▸ EXERCISE INSTRUCTIONS: A faithful copy of every record is needed here. Images must not appear in it.

▸ SUPPLIED DATA:
______
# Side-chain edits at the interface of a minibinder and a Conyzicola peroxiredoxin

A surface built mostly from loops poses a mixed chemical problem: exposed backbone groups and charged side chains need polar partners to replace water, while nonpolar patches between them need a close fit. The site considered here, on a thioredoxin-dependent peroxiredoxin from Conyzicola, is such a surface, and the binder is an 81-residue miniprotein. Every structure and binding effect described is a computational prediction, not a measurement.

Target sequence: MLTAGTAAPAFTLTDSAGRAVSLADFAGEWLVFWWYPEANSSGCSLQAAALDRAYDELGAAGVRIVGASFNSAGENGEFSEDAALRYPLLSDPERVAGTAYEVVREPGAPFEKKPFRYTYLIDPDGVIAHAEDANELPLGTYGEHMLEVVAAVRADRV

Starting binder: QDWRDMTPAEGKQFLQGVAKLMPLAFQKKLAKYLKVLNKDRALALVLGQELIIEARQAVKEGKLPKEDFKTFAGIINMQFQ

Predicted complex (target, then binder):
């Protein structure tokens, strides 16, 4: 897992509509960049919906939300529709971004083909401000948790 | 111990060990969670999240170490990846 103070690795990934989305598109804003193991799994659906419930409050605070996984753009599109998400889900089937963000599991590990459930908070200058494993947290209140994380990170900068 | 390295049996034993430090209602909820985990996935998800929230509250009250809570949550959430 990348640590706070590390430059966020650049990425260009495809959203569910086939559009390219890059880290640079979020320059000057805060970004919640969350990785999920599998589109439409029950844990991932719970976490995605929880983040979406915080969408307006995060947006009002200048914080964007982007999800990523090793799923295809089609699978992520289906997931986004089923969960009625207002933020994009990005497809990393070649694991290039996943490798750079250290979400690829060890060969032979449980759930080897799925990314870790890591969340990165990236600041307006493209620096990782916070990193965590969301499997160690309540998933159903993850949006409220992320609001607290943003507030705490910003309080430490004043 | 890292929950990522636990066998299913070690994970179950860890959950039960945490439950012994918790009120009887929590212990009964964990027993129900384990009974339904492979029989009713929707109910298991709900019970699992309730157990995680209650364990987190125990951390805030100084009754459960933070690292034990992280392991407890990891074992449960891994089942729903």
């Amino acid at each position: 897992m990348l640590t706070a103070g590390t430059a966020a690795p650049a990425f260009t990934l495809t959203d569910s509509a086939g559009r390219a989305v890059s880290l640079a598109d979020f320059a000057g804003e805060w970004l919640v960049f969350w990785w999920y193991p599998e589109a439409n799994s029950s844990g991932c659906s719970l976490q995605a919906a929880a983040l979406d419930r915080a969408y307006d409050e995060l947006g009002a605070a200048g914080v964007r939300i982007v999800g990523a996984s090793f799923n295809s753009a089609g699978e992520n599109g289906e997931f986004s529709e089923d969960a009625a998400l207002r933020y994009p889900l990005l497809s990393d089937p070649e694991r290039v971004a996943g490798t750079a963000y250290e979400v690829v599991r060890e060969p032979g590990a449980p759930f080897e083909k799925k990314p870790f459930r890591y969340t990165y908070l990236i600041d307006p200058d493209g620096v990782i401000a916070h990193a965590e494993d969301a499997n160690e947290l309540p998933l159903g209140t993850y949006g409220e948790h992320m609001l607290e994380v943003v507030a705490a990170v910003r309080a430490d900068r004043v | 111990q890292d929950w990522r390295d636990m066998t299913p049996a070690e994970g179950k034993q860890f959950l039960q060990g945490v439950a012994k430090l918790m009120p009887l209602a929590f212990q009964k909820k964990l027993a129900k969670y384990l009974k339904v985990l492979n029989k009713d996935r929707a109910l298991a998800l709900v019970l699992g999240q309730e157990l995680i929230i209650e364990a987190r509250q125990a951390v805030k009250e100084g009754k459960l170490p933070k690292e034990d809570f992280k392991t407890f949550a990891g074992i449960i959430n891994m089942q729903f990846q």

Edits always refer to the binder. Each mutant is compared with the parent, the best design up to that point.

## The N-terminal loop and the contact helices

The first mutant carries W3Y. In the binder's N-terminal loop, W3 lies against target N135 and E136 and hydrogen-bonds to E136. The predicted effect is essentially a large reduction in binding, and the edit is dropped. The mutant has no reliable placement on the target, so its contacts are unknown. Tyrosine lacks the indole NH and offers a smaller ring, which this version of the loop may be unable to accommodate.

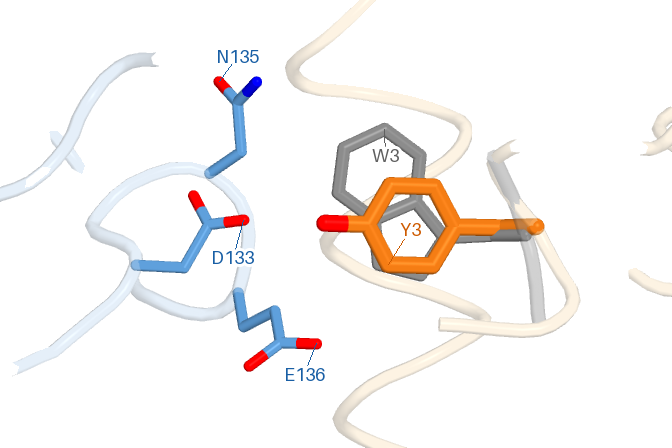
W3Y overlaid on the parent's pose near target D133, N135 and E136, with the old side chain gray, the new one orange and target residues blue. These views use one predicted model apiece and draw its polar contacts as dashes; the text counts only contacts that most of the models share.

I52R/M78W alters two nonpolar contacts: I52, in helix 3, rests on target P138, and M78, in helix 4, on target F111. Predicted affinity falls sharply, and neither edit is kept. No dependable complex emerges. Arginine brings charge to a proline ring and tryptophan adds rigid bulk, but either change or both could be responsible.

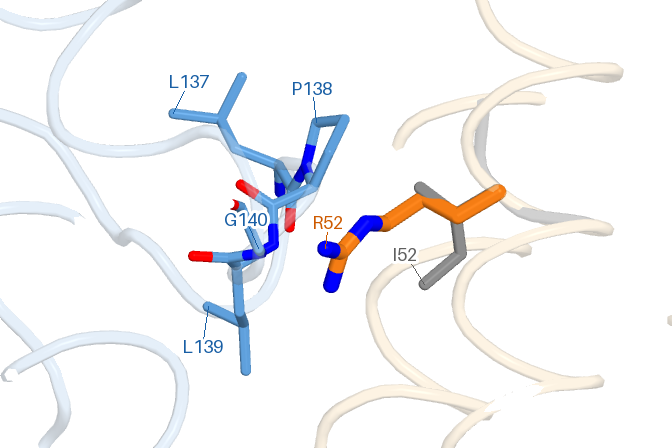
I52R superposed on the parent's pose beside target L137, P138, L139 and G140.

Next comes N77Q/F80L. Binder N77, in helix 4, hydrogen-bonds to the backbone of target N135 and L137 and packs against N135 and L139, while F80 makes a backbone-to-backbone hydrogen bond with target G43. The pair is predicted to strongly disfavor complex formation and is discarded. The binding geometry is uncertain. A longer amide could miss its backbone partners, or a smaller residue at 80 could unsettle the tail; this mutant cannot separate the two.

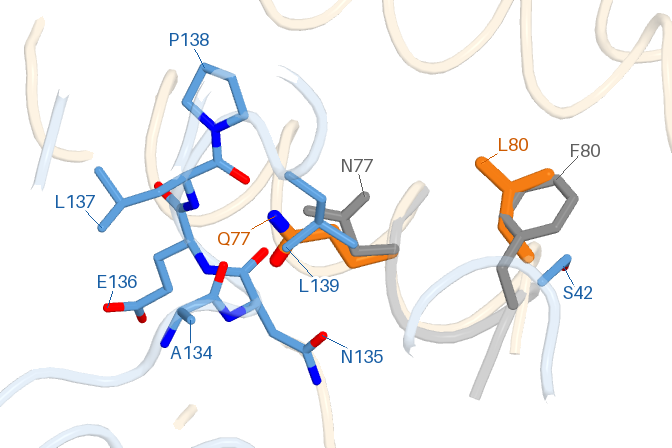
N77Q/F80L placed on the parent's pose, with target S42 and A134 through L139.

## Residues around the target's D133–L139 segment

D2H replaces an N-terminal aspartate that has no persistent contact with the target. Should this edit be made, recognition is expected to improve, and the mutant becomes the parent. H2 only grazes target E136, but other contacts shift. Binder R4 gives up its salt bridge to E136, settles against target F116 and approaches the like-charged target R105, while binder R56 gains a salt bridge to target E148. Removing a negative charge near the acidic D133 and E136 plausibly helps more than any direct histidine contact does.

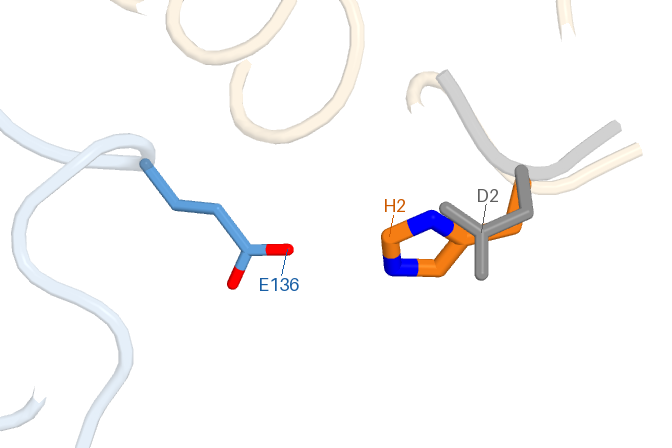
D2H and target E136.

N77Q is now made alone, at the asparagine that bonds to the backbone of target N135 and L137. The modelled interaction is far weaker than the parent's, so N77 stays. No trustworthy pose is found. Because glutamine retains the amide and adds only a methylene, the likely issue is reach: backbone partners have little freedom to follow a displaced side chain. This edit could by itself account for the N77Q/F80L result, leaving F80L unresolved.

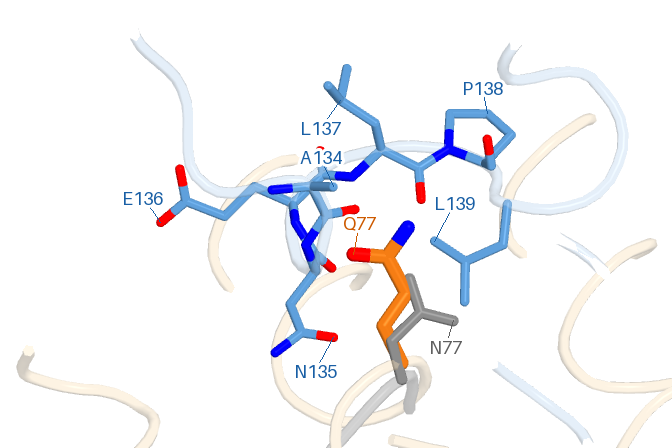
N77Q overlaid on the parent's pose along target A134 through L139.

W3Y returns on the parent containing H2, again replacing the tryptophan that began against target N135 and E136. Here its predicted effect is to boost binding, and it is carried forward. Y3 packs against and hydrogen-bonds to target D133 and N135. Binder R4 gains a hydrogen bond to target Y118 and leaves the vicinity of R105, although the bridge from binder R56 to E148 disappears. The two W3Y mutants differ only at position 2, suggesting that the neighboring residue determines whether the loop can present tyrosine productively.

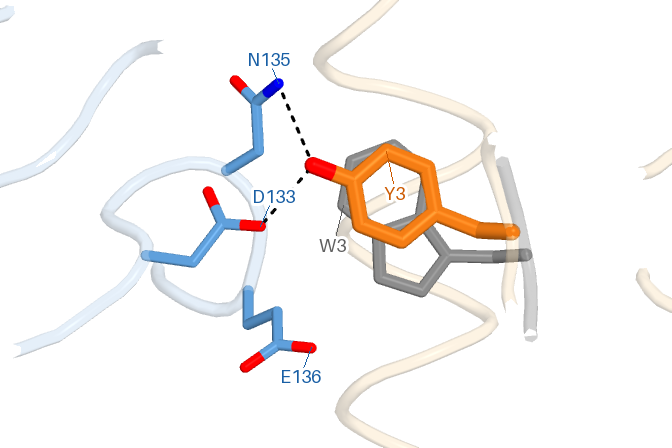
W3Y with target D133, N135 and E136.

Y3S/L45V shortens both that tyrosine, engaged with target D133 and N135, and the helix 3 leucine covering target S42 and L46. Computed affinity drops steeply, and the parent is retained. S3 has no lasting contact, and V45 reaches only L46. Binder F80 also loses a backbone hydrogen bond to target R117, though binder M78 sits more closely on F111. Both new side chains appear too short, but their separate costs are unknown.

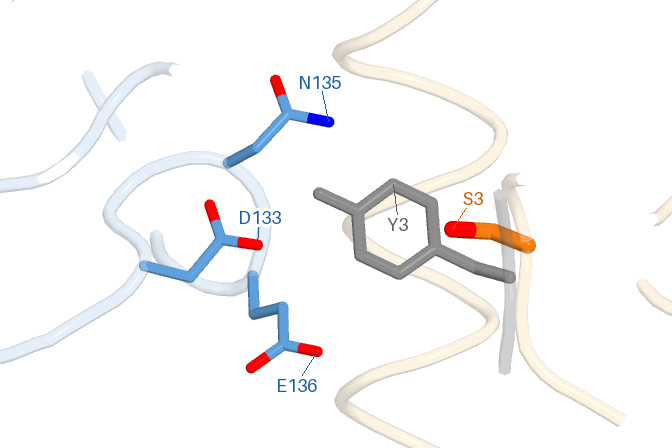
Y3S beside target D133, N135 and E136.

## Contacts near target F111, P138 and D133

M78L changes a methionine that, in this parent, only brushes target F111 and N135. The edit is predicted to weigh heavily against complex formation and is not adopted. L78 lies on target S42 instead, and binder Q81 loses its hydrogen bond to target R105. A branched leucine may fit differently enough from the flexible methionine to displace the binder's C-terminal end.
______
▸ TASK ANSWER:
# Side-chain edits at the interface of a minibinder and a Conyzicola peroxiredoxin

A surface built mostly from loops poses a mixed chemical problem: exposed backbone groups and charged side chains need polar partners to replace water, while nonpolar patches between them need a close fit. The site considered here, on a thioredoxin-dependent peroxiredoxin from Conyzicola, is such a surface, and the binder is an 81-residue miniprotein. Every structure and binding effect described is a computational prediction, not a measurement.

Target sequence: MLTAGTAAPAFTLTDSAGRAVSLADFAGEWLVFWWYPEANSSGCSLQAAALDRAYDELGAAGVRIVGASFNSAGENGEFSEDAALRYPLLSDPERVAGTAYEVVREPGAPFEKKPFRYTYLIDPDGVIAHAEDANELPLGTYGEHMLEVVAAVRADRV

Starting binder: QDWRDMTPAEGKQFLQGVAKLMPLAFQKKLAKYLKVLNKDRALALVLGQELIIEARQAVKEGKLPKEDFKTFAGIINMQFQ

Predicted complex (target, then binder):
């Protein structure tokens, strides 16, 4: 897992509509960049919906939300529709971004083909401000948790 | 111990060990969670999240170490990846 103070690795990934989305598109804003193991799994659906419930409050605070996984753009599109998400889900089937963000599991590990459930908070200058494993947290209140994380990170900068 | 390295049996034993430090209602909820985990996935998800929230509250009250809570949550959430 990348640590706070590390430059966020650049990425260009495809959203569910086939559009390219890059880290640079979020320059000057805060970004919640969350990785999920599998589109439409029950844990991932719970976490995605929880983040979406915080969408307006995060947006009002200048914080964007982007999800990523090793799923295809089609699978992520289906997931986004089923969960009625207002933020994009990005497809990393070649694991290039996943490798750079250290979400690829060890060969032979449980759930080897799925990314870790890591969340990165990236600041307006493209620096990782916070990193965590969301499997160690309540998933159903993850949006409220992320609001607290943003507030705490910003309080430490004043 | 890292929950990522636990066998299913070690994970179950860890959950039960945490439950012994918790009120009887929590212990009964964990027993129900384990009974339904492979029989009713929707109910298991709900019970699992309730157990995680209650364990987190125990951390805030100084009754459960933070690292034990992280392991407890990891074992449960891994089942729903």
């Amino acid at each position: 897992m990348l640590t706070a103070g590390t430059a966020a690795p650049a990425f260009t990934l495809t959203d569910s509509a086939g559009r390219a989305v890059s880290l640079a598109d979020f320059a000057g804003e805060w970004l919640v960049f969350w990785w999920y193991p599998e589109a439409n799994s029950s844990g991932c659906s719970l976490q995605a919906a929880a983040l979406d419930r915080a969408y307006d409050e995060l947006g009002a605070a200048g914080v964007r939300i982007v999800g990523a996984s090793f799923n295809s753009a089609g699978e992520n599109g289906e997931f986004s529709e089923d969960a009625a998400l207002r933020y994009p889900l990005l497809s990393d089937p070649e694991r290039v971004a996943g490798t750079a963000y250290e979400v690829v599991r060890e060969p032979g590990a449980p759930f080897e083909k799925k990314p870790f459930r890591y969340t990165y908070l990236i600041d307006p200058d493209g620096v990782i401000a916070h990193a965590e494993d969301a499997n160690e947290l309540p998933l159903g209140t993850y949006g409220e948790h992320m609001l607290e994380v943003v507030a705490a990170v910003r309080a430490d900068r004043v | 111990q890292d929950w990522r390295d636990m066998t299913p049996a070690e994970g179950k034993q860890f959950l039960q060990g945490v439950a012994k430090l918790m009120p009887l209602a929590f212990q009964k909820k964990l027993a129900k969670y384990l009974k339904v985990l492979n029989k009713d996935r929707a109910l298991a998800l709900v019970l699992g999240q309730e157990l995680i929230i209650e364990a987190r509250q125990a951390v805030k009250e100084g009754k459960l170490p933070k690292e034990d809570f992280k392991t407890f949550a990891g074992i449960i959430n891994m089942q729903f990846q």

Edits always refer to the binder. Each mutant is compared with the parent, the best design up to that point.

## The N-terminal loop and the contact helices

The first mutant carries W3Y. In the binder's N-terminal loop, W3 lies against target N135 and E136 and hydrogen-bonds to E136. The predicted effect is essentially a large reduction in binding, and the edit is dropped. The mutant has no reliable placement on the target, so its contacts are unknown. Tyrosine lacks the indole NH and offers a smaller ring, which this version of the loop may be unable to accommodate.

W3Y overlaid on the parent's pose near target D133, N135 and E136, with the old side chain gray, the new one orange and target residues blue. These views use one predicted model apiece and draw its polar contacts as dashes; the text counts only contacts that most of the models share.

I52R/M78W alters two nonpolar contacts: I52, in helix 3, rests on target P138, and M78, in helix 4, on target F111. Predicted affinity falls sharply, and neither edit is kept. No dependable complex emerges. Arginine brings charge to a proline ring and tryptophan adds rigid bulk, but either change or both could be responsible.

I52R superposed on the parent's pose beside target L137, P138, L139 and G140.

Next comes N77Q/F80L. Binder N77, in helix 4, hydrogen-bonds to the backbone of target N135 and L137 and packs against N135 and L139, while F80 makes a backbone-to-backbone hydrogen bond with target G43. The pair is predicted to strongly disfavor complex formation and is discarded. The binding geometry is uncertain. A longer amide could miss its backbone partners, or a smaller residue at 80 could unsettle the tail; this mutant cannot separate the two.

N77Q/F80L placed on the parent's pose, with target S42 and A134 through L139.

## Residues around the target's D133–L139 segment

D2H replaces an N-terminal aspartate that has no persistent contact with the target. Should this edit be made, recognition is expected to improve, and the mutant becomes the parent. H2 only grazes target E136, but other contacts shift. Binder R4 gives up its salt bridge to E136, settles against target F116 and approaches the like-charged target R105, while binder R56 gains a salt bridge to target E148. Removing a negative charge near the acidic D133 and E136 plausibly helps more than any direct histidine contact does.

D2H and target E136.

N77Q is now made alone, at the asparagine that bonds to the backbone of target N135 and L137. The modelled interaction is far weaker than the parent's, so N77 stays. No trustworthy pose is found. Because glutamine retains the amide and adds only a methylene, the likely issue is reach: backbone partners have little freedom to follow a displaced side chain. This edit could by itself account for the N77Q/F80L result, leaving F80L unresolved.

N77Q overlaid on the parent's pose along target A134 through L139.

W3Y returns on the parent containing H2, again replacing the tryptophan that began against target N135 and E136. Here its predicted effect is to boost binding, and it is carried forward. Y3 packs against and hydrogen-bonds to target D133 and N135. Binder R4 gains a hydrogen bond to target Y118 and leaves the vicinity of R105, although the bridge from binder R56 to E148 disappears. The two W3Y mutants differ only at position 2, suggesting that the neighboring residue determines whether the loop can present tyrosine productively.

W3Y with target D133, N135 and E136.

Y3S/L45V shortens both that tyrosine, engaged with target D133 and N135, and the helix 3 leucine covering target S42 and L46. Computed affinity drops steeply, and the parent is retained. S3 has no lasting contact, and V45 reaches only L46. Binder F80 also loses a backbone hydrogen bond to target R117, though binder M78 sits more closely on F111. Both new side chains appear too short, but their separate costs are unknown.

Y3S beside target D133, N135 and E136.

## Contacts near target F111, P138 and D133

M78L changes a methionine that, in this parent, only brushes target F111 and N135. The edit is predicted to weigh heavily against complex formation and is not adopted. L78 lies on target S42 instead, and binder Q81 loses its hydrogen bond to target R105. A branched leucine may fit differently enough from the flexible methionine to displace the binder's C-terminal end.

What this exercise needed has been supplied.